High-yield corporate bonds have returned 3.8 per cent since Yum Brands, the owner of KFC and Taco Bell, broke a near month-long drought of new bond issuance on March 30. That is the best monthly performance since January 2019, figures from Ice Data Services showed.

Column chart of US high-yield corporate bond issuance, by month ($bn) showing Flood of junk bonds hits market

The $600m bond issued by Yum has soared in value since it priced, and recently traded at 108 cents on the dollar. But gains have been unevenly spread across the asset class, with a $500m bond issued by AMC falling to less than 90 cents on the dollar just a week after the company tapped debt markets.

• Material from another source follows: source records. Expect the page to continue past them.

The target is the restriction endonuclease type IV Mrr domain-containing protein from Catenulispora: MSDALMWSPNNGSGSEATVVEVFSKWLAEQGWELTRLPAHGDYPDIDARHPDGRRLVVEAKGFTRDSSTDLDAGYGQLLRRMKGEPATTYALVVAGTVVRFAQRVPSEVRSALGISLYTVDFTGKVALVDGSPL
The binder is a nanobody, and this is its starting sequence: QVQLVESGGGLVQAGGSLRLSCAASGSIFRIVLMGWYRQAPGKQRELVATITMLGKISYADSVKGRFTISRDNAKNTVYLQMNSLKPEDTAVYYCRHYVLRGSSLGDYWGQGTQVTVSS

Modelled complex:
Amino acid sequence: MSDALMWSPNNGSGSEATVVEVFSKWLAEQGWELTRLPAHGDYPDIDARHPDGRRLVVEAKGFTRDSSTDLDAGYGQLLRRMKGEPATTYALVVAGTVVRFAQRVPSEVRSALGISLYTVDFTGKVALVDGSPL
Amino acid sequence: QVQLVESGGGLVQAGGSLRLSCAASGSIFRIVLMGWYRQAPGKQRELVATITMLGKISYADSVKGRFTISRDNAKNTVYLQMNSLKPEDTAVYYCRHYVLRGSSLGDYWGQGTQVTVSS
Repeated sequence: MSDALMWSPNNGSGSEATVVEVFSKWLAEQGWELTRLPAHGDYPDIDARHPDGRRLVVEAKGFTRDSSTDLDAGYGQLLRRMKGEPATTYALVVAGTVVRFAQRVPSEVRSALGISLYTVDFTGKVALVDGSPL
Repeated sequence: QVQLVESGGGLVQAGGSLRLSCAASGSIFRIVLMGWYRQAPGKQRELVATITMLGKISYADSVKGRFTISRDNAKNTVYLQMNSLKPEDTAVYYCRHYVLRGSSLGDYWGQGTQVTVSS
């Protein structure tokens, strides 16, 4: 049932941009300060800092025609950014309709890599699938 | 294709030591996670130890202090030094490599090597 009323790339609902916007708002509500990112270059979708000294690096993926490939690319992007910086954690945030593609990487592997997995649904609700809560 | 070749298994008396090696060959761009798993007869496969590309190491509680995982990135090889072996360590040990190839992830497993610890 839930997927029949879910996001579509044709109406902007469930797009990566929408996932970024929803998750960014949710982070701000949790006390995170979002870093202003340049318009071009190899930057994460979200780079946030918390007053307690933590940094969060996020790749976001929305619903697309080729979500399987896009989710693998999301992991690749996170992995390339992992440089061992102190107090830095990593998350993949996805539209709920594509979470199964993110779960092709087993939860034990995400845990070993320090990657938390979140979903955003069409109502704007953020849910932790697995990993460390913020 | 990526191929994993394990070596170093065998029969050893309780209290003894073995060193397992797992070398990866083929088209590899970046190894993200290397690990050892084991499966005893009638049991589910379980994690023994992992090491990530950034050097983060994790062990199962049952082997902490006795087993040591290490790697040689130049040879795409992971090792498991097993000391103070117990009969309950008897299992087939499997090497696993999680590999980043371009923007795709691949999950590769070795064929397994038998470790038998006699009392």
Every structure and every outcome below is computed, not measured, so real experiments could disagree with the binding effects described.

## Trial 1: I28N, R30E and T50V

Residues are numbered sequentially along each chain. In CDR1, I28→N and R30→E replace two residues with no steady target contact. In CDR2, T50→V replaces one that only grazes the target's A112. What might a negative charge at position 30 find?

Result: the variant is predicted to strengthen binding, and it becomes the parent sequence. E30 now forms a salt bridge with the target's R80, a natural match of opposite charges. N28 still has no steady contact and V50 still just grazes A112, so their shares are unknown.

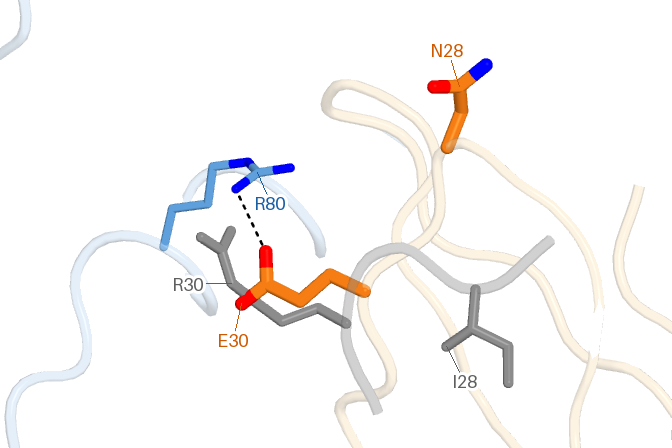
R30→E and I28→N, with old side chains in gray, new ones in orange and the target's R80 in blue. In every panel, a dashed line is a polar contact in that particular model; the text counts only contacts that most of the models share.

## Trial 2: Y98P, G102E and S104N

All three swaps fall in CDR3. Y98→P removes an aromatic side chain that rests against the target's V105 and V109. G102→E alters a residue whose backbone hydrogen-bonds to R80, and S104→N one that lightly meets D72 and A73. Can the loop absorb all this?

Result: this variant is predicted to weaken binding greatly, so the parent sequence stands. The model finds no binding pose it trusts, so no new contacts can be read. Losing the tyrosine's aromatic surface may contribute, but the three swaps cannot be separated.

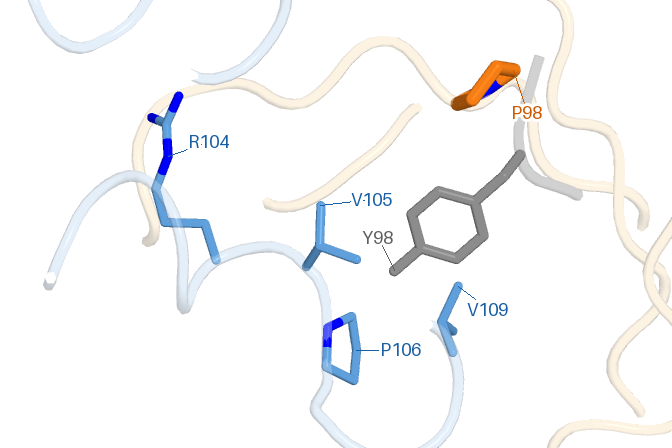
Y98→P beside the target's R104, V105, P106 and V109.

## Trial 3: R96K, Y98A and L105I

MGM Resorts’ $750m fundraising also fell a little flat, dropping to 97.9 cents on the dollar at the end of the month. 

After the US central bank announced it would buy exchange traded funds that own high-yield corporate bonds, investors responded by piling in, lifting assets at two popular ETFs known by their tickers HYG and JNK by more than $6bn collectively.

“Authorities across the world have acted in a fashion that was much more aggressive than was the case in 2008 and 2009 — and much faster,” said Andrzej Skiba, head of US credit at BlueBay Asset Management. “That has helped the market to take more of a constructive stance on asset valuations despite the fact the economy is deeply in recession.”